1- NÖROMÜSKÜLER HASTALIKLAR BİLİM DALI, İSTANBUL ÜNİVERSİTESİ, İSTANBUL TIP FAKÜLTESİ
 
Özet:

Giriş: Ailevi transtiretin amiloidoz (ATTRv), TTR genindeki mutasyonlara bağlı olarak gelişen bir hastalıktır. Hastalığın tedavisinde son yıllarda onay alan farklı tedavi seçenekleri bulunmaktadır. Patisiran, TTR poteinin yapımını mRNA düzeyinde baskılayan ve intravenöz yolla uygulanan bir tedavidir.

Yöntem: Çalışmamıza, İstanbul Tıp Fakültesi Nöroloji Anabilim Dalı Nöromüsküler Hastalıklar Bilim Dalı’nda aTTR tanısı ile takip edilen ve APOLLO randomize kontrollü ve açık etiketli uzatma çalışması kapsamında patisiran kullanan, üç aileden dört hasta on yıl boyunca takip edildi ve hastaların tedavi yanıtları değerlendirildi. 

Bulgular: Çalışmaya alınan hastaların tümü erkekti. Hastaların tedavi başlangıcındaki ortanca yaşı 33.5 (27 ve 48 arasında) idi. Polinöropati bulguların başlama ortanca yaşı 33 yıldı (25 ve 47 arasında). Hastalarda Gly47Glu (2 hasta), Val30Met (1 hasta) ve Glu89Gln (1 hasta) varyantları mevcuttu. Tüm hastalarda hastalık evresi 1 idi. Gly47Glu varyantı olan iki hastada tedavi öncesinde belirgin otonom tutulum bulguları ve ekokardiyografide kalp tutulumu mevcuttu. Bunun dışında hastaların hiçbirinde sistemik bulgu yoktu. Nörolojik muayene, sinir ileti çalışmaları, otonom tutulum testler ve kantitatif duysal test (QST) parametrelerinin içeren mNIS+7 skor ortancası tedavi başlangıcında 41,5 (4 ve 89 arasında) iken on yıl takip sonrasında ise 44,5 (4 ve 94,25 arasında) olduğu görüldü. Başlangıç Norfolk Yaşam Kalitesi Testi ortanca skoru 31 (4 ve 79 arasında) iken on yıl takip sonrası 27 (0 ve 85 arasında) idi. Benzer şekilde Rasch-Built Maluliyet Skalası (ROD-S) ve otonom sinir siteminin değerlendirildiği COMPASS-31 skorlarında anlamlı değişiklik görülmedi. Dört hasta da 10 yıl takip süresi sonunda halen evre 1 düzeyinde idi.
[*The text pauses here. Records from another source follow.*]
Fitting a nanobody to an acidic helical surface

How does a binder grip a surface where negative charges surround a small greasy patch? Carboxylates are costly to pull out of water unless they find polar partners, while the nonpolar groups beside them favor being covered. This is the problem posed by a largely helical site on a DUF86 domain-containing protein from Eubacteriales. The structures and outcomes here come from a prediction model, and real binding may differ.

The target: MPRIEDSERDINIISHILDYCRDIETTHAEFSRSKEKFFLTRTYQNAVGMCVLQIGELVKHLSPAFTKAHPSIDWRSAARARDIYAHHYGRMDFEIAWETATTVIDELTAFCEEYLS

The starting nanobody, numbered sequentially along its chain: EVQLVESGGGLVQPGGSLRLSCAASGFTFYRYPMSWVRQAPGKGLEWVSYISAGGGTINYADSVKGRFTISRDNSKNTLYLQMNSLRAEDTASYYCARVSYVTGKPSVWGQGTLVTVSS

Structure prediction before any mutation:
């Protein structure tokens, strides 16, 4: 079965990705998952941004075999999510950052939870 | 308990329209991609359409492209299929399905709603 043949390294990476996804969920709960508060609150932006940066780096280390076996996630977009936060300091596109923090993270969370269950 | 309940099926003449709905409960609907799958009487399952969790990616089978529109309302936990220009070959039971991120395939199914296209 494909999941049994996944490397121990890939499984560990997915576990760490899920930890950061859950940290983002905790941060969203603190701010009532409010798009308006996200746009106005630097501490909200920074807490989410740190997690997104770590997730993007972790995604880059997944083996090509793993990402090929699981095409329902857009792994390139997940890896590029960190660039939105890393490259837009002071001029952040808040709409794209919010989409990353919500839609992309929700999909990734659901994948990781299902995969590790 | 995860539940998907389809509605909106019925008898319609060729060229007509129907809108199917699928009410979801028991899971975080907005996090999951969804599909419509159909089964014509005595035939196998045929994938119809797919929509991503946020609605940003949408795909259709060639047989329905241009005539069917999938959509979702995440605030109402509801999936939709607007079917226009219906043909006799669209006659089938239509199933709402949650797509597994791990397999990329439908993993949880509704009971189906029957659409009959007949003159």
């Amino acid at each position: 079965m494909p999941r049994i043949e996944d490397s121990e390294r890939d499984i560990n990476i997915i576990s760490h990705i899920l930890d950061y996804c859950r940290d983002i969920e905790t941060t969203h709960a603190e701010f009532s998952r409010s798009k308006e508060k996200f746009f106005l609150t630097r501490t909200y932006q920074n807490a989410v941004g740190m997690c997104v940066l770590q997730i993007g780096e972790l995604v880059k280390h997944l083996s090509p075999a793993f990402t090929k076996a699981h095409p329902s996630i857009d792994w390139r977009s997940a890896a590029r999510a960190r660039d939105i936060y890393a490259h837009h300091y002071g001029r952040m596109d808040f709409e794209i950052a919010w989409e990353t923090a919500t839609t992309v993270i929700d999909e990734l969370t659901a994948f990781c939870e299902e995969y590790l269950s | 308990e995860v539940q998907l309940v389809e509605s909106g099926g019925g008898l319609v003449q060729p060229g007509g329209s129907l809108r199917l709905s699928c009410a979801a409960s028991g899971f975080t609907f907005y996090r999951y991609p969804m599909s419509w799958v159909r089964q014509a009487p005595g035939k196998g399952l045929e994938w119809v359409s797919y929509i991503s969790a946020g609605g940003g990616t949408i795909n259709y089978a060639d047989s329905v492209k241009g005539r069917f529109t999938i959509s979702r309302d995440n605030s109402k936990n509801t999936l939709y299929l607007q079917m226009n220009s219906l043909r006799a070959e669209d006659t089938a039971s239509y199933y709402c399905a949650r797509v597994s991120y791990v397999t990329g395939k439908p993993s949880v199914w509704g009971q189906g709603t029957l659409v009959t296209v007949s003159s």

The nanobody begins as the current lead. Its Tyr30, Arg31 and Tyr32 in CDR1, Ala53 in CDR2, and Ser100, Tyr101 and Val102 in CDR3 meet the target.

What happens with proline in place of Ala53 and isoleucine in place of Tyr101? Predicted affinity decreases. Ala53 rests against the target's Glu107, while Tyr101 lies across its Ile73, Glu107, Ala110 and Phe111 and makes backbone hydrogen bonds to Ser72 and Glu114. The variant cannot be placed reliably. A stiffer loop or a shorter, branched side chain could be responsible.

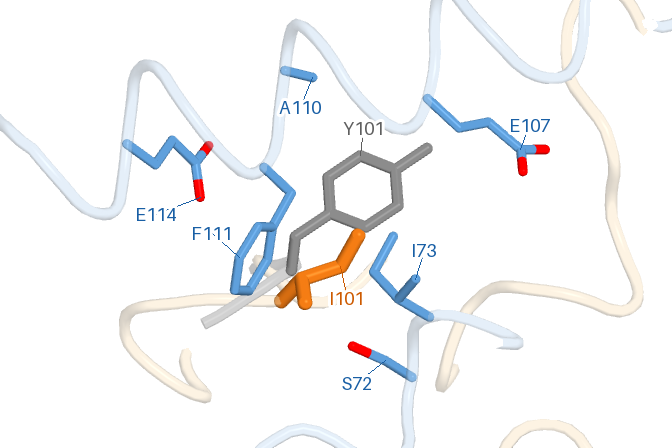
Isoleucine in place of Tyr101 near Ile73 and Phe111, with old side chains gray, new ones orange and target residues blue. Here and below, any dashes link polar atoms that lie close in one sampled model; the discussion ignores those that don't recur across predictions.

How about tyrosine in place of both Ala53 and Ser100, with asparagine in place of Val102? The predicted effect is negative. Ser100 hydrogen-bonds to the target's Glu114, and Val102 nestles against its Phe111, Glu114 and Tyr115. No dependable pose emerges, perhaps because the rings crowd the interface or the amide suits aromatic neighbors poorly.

Transtorasik ekokardiyografi bulgularında değişiklik izlenmeyen hastaların hsTroponin-T, proBNP ve spot idrar protein/kreatinin oranları normaldi. Bir hastada premedikasyon olarak kullanılan metilprednizolona ikincil olduğu düşünülen katarakt dışında yan etki görülmedi.

Sonuç: Çalışmamız ATTRv tedavisinde etkili bir tedavi seçeneği olan patisiran ile ilgili gerçek yaşam verileri sunması açısından önem taşımaktadır. Hastalarımızda, ilacın etkililiğin uzun süreli takipte de halen devam ettiği görülmüş ve ciddi yan etki izlenmemiştir.